INFORMATION SUPPLIED:
[Start of section]

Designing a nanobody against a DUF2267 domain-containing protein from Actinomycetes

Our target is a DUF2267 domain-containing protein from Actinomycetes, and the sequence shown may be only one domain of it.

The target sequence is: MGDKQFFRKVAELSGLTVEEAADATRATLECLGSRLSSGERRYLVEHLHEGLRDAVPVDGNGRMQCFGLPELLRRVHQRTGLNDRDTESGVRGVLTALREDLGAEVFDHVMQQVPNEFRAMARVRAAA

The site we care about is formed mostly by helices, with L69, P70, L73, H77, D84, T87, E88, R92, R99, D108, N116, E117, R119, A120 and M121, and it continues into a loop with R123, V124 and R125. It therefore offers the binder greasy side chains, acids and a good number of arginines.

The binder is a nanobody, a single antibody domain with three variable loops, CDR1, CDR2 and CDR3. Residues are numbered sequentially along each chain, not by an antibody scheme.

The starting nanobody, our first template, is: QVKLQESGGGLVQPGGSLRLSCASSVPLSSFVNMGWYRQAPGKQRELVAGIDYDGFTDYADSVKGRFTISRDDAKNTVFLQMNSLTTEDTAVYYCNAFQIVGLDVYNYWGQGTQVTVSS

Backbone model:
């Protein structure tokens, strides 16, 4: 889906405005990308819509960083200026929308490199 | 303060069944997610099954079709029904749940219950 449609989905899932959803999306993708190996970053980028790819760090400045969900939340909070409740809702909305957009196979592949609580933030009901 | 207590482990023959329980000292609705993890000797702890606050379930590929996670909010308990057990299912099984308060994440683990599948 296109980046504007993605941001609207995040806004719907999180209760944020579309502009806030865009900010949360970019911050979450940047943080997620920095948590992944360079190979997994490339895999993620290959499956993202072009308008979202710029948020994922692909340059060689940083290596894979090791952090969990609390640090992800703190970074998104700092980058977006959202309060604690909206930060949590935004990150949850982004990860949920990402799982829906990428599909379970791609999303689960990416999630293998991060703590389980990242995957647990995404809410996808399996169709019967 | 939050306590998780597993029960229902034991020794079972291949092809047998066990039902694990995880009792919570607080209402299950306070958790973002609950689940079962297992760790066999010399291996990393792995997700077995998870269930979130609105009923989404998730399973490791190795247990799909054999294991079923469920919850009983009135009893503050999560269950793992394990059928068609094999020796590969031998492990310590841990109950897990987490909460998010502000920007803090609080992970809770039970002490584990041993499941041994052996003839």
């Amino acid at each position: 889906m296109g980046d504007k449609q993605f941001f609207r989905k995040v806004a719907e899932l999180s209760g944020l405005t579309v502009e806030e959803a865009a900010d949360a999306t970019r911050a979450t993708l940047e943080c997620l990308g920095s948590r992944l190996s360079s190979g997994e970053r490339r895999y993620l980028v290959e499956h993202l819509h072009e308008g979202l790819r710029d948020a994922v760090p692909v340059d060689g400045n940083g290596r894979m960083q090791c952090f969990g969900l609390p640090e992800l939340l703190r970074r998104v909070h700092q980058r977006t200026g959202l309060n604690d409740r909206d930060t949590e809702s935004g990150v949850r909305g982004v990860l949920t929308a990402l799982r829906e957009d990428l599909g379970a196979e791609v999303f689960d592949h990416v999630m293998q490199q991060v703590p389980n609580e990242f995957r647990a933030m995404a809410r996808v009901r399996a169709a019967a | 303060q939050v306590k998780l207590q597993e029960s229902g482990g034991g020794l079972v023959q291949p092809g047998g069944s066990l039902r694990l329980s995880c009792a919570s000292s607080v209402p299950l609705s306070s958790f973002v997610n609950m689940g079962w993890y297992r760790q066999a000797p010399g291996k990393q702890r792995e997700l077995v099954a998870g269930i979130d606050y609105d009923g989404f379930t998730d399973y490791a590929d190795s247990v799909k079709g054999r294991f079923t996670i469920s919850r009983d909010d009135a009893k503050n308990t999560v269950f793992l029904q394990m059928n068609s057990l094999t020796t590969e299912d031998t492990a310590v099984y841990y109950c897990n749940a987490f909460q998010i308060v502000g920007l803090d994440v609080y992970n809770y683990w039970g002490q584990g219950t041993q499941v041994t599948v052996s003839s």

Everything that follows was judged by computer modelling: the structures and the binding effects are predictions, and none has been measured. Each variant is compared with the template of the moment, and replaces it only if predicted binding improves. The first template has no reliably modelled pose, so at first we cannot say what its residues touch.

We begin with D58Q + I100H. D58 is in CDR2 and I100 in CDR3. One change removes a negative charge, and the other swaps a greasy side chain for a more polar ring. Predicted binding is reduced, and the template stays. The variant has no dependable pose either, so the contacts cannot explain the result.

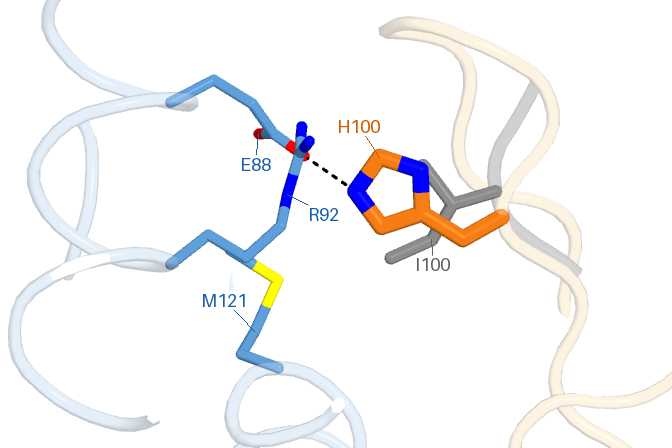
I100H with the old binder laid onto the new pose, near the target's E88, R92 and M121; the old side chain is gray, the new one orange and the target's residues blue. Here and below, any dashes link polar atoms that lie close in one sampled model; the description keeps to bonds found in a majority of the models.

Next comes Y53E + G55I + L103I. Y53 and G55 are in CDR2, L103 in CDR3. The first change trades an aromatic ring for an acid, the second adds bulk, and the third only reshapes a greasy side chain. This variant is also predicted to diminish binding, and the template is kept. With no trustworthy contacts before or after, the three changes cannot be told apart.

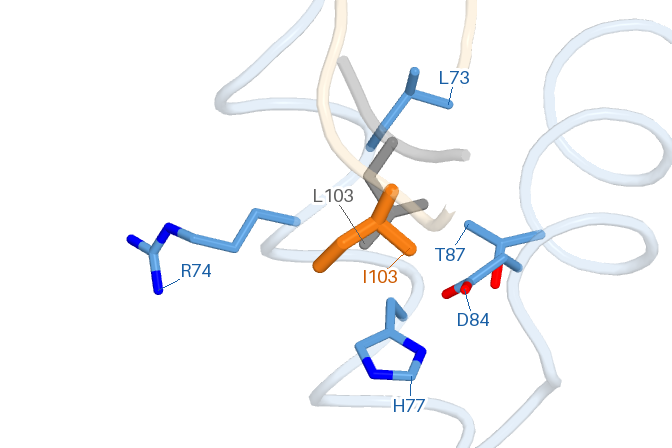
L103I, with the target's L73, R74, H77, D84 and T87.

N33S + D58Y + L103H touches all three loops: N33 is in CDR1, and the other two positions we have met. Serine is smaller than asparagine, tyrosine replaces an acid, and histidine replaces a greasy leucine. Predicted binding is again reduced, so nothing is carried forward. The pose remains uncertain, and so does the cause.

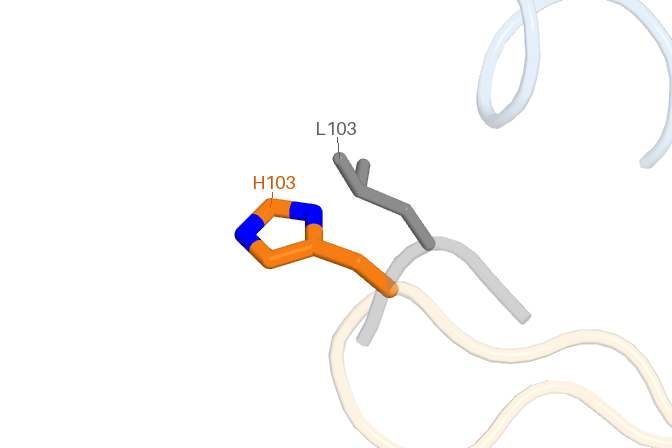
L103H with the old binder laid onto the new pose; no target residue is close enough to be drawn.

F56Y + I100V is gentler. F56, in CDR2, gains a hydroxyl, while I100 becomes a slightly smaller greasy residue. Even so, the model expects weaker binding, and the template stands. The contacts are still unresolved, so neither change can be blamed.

[End of section]

EXERCISE:
Find where the line with "The target sequence" sits in the material above, then copy exactly from it through the line with "The site we". Add no other line.

WRITTEN SOLUTION:
The target sequence is: MGDKQFFRKVAELSGLTVEEAADATRATLECLGSRLSSGERRYLVEHLHEGLRDAVPVDGNGRMQCFGLPELLRRVHQRTGLNDRDTESGVRGVLTALREDLGAEVFDHVMQQVPNEFRAMARVRAAA

The site we care about is formed mostly by helices, with L69, P70, L73, H77, D84, T87, E88, R92, R99, D108, N116, E117, R119, A120 and M121, and it continues into a loop with R123, V124 and R125. It therefore offers the binder greasy side chains, acids and a good number of arginines.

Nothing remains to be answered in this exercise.